▶ **Task inputs**:

────────

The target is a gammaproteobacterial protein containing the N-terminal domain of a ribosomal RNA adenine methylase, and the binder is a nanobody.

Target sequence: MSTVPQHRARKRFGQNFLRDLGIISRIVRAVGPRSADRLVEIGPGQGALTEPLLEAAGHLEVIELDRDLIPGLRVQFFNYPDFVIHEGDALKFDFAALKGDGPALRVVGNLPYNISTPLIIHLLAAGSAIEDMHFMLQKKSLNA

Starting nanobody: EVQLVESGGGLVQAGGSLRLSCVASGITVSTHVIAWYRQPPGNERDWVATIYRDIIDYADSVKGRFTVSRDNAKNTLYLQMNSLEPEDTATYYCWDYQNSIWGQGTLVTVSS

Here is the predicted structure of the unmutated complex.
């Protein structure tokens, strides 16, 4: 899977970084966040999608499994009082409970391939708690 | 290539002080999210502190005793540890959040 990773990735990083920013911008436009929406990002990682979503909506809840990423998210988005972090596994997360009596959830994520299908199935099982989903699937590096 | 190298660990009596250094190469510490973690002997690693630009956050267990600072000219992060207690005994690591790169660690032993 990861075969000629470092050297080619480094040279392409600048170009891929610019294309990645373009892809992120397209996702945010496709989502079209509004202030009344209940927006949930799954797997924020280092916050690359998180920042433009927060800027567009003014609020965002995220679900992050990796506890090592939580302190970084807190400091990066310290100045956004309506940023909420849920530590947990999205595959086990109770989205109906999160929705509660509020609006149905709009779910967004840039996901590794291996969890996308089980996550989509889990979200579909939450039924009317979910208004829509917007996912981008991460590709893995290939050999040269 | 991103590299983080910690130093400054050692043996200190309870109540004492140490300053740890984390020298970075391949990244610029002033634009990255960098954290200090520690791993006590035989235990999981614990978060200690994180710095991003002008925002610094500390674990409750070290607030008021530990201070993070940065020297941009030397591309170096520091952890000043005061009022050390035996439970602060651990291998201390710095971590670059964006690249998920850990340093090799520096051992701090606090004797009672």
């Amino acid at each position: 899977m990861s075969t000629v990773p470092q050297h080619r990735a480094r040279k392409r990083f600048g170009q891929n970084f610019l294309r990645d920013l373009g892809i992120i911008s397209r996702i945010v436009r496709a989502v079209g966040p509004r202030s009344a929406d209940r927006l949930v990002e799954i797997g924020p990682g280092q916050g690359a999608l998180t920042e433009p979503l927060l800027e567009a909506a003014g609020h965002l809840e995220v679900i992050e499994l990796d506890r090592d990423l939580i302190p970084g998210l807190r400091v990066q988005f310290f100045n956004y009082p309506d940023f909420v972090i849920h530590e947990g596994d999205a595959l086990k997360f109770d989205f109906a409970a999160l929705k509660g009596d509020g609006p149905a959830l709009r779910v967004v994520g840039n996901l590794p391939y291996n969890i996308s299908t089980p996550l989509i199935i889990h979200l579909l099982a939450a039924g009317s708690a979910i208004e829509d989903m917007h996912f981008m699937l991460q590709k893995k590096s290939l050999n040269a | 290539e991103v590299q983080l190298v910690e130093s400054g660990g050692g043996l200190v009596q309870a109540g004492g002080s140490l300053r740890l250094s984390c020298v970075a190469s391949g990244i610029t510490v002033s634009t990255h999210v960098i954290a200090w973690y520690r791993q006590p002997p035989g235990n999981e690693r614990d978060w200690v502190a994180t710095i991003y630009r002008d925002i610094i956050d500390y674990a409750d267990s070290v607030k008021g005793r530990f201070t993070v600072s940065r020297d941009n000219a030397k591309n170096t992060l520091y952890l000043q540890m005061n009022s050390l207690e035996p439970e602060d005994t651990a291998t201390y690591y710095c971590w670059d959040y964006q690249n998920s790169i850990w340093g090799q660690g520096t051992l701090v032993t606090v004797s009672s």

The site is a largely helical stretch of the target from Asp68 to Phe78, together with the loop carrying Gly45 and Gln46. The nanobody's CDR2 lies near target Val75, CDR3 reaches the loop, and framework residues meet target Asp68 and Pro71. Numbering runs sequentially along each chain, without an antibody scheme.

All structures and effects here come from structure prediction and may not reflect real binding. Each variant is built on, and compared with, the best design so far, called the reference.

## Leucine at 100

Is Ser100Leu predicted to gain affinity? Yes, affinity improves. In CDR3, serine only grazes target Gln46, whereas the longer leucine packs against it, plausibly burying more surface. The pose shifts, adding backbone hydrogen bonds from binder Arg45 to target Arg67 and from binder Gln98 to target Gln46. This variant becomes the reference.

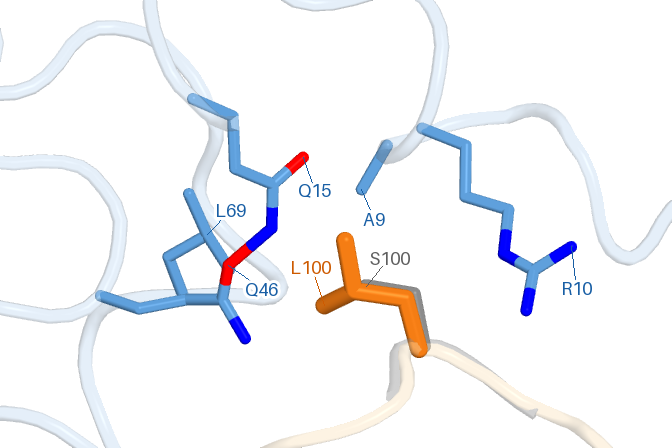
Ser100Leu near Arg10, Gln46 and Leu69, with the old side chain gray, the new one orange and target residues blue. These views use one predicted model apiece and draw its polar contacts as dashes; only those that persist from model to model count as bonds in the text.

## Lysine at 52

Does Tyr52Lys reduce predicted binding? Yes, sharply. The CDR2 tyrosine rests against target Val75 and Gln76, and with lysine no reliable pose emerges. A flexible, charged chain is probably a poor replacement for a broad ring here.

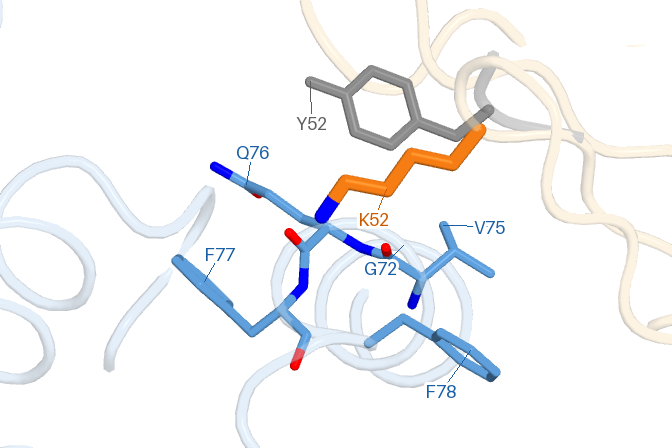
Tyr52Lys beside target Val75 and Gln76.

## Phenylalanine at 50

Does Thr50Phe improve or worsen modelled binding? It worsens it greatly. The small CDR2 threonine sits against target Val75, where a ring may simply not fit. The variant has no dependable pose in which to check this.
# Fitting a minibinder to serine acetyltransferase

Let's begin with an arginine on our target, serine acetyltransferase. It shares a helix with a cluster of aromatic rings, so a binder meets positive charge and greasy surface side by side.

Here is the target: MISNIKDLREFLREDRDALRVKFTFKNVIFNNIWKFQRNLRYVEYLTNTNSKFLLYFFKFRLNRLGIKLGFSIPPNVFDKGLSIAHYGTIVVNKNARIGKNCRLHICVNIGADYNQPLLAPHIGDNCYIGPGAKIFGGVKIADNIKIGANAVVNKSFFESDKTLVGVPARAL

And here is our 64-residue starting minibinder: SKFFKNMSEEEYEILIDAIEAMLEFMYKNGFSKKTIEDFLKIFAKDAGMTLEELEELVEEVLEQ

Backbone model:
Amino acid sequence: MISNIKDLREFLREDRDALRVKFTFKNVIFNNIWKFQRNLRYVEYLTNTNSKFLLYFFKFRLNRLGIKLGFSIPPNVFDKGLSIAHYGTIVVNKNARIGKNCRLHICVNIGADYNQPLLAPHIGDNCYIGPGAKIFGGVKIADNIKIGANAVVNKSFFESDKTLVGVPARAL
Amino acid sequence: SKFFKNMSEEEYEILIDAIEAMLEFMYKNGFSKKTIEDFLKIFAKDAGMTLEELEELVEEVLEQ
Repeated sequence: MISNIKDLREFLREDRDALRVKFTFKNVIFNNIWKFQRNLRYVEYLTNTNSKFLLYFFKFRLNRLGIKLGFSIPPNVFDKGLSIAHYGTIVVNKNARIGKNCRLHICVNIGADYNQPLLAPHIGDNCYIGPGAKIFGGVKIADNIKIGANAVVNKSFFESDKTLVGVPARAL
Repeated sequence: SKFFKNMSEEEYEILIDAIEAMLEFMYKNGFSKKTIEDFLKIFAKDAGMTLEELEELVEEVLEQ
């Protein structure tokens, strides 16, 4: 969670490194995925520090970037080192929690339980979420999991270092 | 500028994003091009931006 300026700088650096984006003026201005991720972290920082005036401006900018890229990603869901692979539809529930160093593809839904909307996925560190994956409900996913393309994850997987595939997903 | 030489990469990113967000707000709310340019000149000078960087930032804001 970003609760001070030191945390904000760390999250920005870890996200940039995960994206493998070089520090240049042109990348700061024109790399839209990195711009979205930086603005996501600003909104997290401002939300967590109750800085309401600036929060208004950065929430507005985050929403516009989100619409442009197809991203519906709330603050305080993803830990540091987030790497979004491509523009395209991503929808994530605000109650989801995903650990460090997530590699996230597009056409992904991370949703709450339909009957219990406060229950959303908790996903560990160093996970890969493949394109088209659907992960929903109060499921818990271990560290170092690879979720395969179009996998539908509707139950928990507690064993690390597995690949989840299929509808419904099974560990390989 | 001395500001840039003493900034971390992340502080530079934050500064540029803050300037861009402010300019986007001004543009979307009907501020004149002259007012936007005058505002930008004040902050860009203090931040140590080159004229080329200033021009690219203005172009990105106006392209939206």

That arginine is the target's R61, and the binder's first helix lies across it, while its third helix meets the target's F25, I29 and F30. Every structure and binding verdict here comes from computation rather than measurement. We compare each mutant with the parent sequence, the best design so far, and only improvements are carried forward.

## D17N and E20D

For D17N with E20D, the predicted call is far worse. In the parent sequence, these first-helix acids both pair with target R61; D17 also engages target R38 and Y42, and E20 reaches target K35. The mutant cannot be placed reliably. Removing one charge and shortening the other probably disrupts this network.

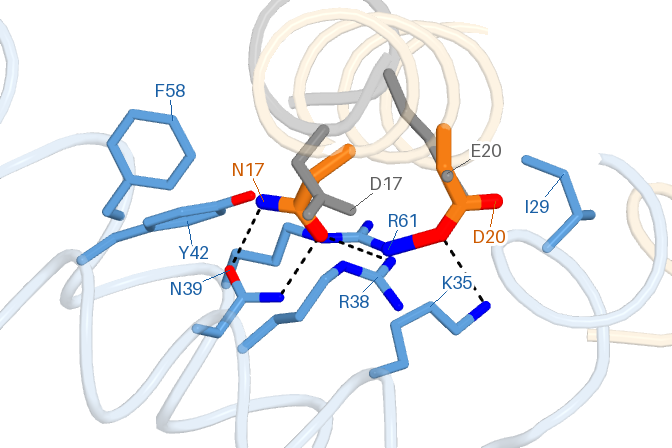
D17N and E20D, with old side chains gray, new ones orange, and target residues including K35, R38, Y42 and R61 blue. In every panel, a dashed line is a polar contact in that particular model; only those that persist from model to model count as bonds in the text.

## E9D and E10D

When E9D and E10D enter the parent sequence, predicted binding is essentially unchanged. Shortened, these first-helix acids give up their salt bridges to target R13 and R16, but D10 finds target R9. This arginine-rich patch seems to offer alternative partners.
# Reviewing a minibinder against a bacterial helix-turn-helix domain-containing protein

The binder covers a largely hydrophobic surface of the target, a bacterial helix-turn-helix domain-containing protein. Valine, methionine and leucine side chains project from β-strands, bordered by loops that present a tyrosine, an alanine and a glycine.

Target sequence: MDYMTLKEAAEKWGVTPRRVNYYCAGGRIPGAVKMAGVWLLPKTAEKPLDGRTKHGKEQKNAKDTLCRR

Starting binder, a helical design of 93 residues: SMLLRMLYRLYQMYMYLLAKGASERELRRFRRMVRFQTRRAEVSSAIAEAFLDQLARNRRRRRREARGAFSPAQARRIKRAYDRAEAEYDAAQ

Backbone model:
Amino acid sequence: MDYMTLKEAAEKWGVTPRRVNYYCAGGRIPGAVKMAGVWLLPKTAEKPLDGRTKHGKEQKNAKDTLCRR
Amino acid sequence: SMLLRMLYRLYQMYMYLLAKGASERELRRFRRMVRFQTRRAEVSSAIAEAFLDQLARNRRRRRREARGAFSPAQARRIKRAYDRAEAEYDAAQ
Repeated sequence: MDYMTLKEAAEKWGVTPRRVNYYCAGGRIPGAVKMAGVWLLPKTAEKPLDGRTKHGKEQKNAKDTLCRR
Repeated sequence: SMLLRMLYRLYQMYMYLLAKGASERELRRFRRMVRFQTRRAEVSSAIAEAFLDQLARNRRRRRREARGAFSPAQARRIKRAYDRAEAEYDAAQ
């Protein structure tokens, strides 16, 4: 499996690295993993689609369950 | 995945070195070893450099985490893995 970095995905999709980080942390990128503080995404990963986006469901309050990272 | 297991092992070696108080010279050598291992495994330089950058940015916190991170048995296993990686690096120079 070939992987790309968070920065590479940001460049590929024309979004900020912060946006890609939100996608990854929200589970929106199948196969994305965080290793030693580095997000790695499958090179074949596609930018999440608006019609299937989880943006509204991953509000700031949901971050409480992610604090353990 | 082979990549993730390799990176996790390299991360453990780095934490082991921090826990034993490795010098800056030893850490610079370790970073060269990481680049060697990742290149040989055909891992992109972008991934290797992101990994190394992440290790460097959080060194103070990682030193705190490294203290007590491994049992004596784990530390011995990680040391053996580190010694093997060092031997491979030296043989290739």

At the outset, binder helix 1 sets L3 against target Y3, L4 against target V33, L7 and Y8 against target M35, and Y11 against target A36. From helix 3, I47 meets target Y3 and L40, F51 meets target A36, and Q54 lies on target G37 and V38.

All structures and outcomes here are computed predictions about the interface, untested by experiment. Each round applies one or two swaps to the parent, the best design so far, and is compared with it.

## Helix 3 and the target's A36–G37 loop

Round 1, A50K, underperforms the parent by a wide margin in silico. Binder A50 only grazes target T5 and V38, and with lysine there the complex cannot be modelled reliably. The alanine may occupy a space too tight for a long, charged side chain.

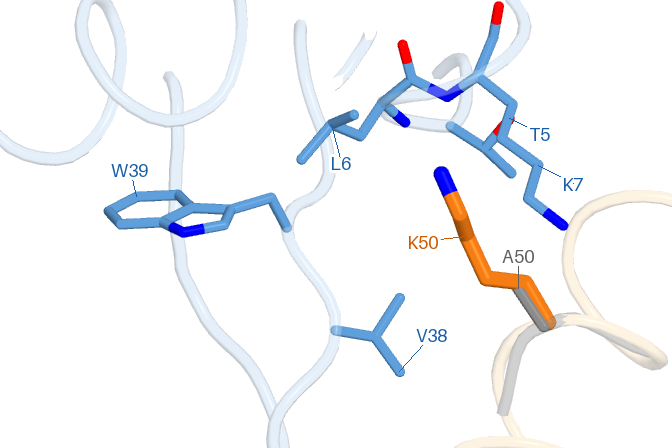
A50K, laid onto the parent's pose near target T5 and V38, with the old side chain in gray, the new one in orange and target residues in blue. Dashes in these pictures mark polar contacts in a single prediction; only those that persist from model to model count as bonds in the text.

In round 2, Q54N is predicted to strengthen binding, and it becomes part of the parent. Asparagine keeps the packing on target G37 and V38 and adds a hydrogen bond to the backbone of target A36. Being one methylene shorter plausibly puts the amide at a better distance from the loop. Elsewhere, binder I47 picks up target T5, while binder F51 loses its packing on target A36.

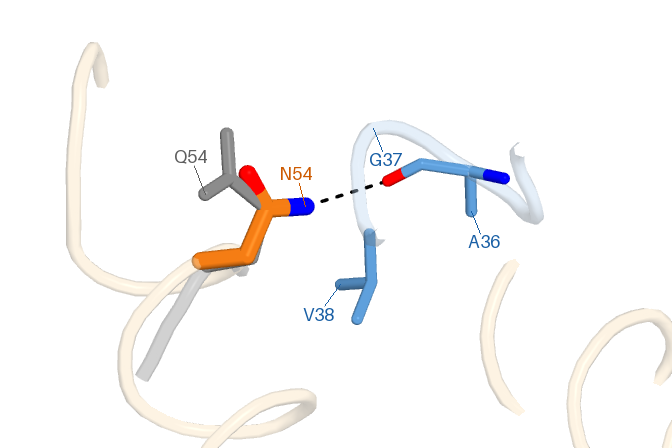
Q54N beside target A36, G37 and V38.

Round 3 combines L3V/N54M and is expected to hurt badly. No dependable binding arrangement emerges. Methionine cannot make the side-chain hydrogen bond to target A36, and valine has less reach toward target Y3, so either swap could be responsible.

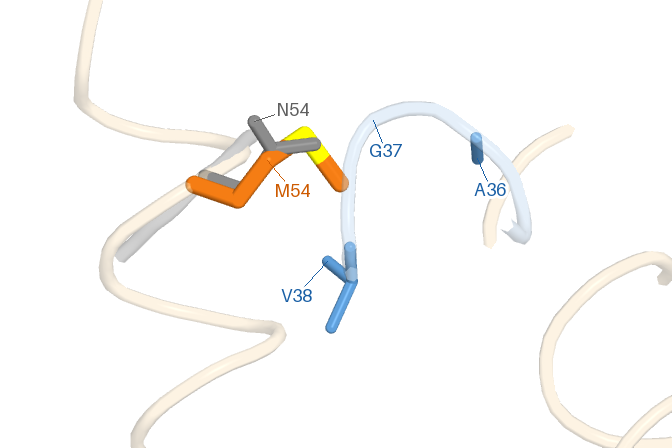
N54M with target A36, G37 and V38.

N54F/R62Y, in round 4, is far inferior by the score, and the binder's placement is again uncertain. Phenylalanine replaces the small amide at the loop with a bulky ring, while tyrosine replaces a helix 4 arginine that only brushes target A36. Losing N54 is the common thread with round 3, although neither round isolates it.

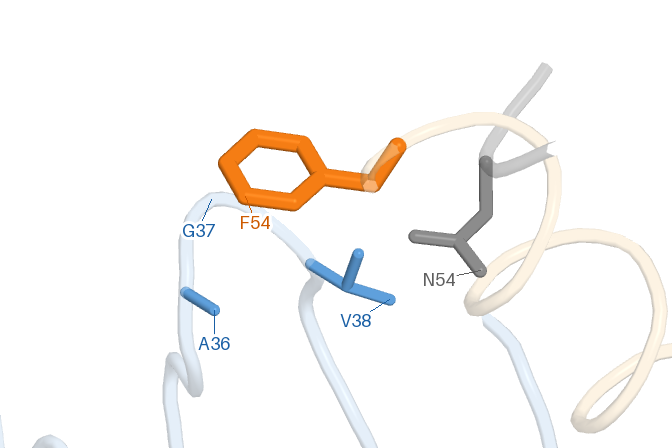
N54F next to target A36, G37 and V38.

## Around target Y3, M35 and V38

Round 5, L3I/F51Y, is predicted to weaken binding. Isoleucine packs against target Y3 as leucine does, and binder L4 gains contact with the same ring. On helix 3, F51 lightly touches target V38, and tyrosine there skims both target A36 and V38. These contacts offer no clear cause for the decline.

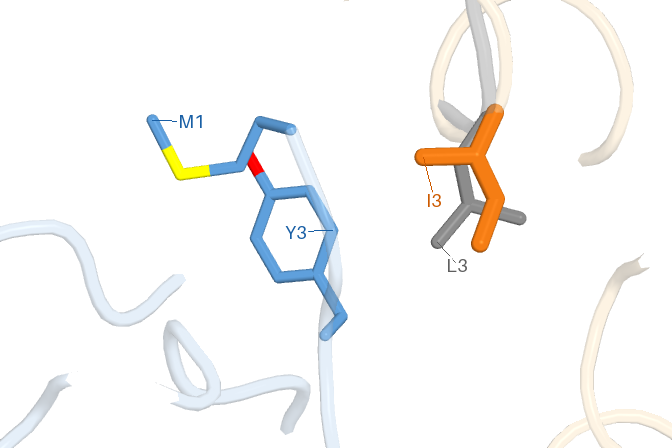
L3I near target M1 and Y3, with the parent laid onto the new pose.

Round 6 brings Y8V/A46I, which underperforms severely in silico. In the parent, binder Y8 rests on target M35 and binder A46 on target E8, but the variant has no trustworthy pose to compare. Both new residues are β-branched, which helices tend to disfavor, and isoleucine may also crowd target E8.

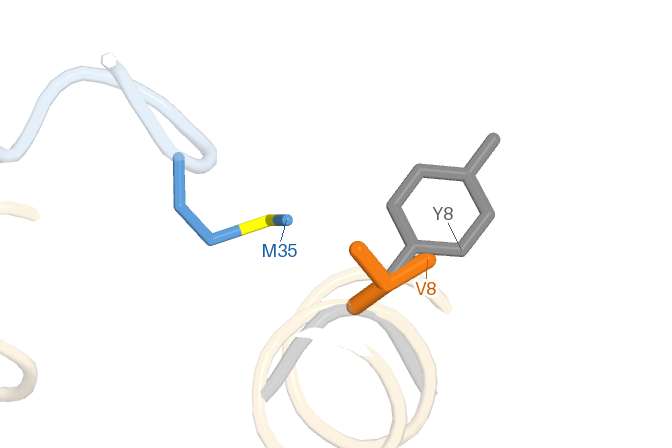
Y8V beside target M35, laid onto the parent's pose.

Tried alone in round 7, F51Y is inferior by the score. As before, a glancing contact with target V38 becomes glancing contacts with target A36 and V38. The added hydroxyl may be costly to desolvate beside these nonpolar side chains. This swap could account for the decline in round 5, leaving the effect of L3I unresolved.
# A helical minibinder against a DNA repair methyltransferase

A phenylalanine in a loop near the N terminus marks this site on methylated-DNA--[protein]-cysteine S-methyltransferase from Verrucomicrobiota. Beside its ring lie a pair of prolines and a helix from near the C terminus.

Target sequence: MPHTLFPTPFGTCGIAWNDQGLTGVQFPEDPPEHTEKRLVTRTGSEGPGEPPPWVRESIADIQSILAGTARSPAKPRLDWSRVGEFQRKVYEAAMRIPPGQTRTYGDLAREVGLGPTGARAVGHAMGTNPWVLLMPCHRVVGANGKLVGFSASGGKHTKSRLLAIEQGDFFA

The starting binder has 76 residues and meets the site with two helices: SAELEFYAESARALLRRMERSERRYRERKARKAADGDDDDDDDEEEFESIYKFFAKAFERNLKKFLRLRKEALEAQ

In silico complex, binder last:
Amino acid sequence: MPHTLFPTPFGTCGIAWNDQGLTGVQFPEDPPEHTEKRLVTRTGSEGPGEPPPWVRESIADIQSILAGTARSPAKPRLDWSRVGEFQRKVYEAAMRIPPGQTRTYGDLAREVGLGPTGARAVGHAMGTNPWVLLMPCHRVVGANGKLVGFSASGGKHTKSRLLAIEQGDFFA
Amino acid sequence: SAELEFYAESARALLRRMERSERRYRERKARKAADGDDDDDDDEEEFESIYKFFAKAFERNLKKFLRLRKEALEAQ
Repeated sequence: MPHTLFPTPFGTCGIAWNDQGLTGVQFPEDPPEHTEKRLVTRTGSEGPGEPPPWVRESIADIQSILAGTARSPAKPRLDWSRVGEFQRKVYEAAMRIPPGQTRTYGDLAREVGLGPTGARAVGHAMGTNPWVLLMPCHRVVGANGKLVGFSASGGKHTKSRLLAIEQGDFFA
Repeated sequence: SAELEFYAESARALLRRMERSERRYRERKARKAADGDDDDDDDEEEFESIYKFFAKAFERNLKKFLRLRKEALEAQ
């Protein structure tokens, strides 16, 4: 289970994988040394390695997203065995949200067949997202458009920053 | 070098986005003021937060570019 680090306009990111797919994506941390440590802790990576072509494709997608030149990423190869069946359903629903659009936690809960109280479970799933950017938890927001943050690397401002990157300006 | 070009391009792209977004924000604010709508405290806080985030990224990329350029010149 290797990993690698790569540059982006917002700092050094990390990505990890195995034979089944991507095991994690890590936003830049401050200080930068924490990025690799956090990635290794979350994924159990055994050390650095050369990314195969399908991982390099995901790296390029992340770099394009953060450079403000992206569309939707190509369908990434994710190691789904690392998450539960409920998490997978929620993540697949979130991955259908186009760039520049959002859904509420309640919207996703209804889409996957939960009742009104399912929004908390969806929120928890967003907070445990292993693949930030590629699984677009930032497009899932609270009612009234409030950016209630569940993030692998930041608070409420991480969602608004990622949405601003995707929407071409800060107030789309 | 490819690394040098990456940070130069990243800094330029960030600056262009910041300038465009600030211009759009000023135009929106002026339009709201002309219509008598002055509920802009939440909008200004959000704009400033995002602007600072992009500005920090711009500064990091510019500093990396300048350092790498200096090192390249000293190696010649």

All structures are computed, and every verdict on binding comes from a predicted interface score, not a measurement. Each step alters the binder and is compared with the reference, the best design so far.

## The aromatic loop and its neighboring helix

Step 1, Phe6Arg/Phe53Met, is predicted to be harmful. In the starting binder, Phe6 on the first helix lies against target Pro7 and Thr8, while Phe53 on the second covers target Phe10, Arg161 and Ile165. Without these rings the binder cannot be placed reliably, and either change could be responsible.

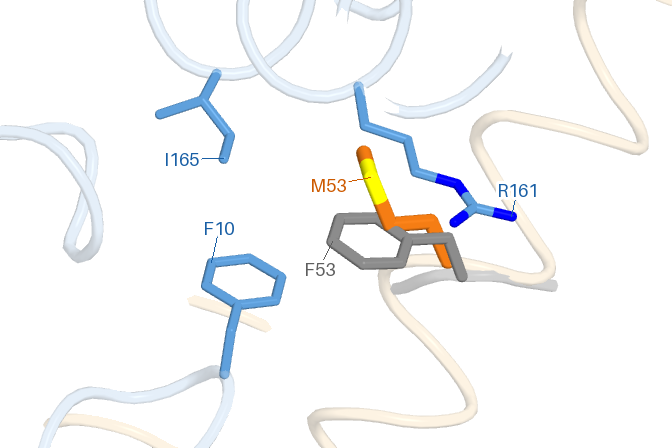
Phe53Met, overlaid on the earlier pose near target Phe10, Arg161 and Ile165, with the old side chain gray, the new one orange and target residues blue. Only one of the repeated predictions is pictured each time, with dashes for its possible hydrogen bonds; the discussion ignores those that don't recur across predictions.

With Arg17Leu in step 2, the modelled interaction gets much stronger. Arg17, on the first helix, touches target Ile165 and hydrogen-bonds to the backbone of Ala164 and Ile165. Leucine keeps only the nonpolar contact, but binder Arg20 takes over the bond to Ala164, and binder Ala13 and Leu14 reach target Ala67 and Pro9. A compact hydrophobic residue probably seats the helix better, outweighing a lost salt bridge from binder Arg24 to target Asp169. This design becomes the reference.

────────

Print again the lines of the entries above that fall between the line holding "That arginine is" and the line holding "For D17N with", inclusive, exactly as they stand.

▶ **Exercise response**:
That arginine is the target's R61, and the binder's first helix lies across it, while its third helix meets the target's F25, I29 and F30. Every structure and binding verdict here comes from computation rather than measurement. We compare each mutant with the parent sequence, the best design so far, and only improvements are carried forward.

## D17N and E20D

For D17N with E20D, the predicted call is far worse. In the parent sequence, these first-helix acids both pair with target R61; D17 also engages target R38 and Y42, and E20 reaches target K35. The mutant cannot be placed reliably. Removing one charge and shortening the other probably disrupts this network.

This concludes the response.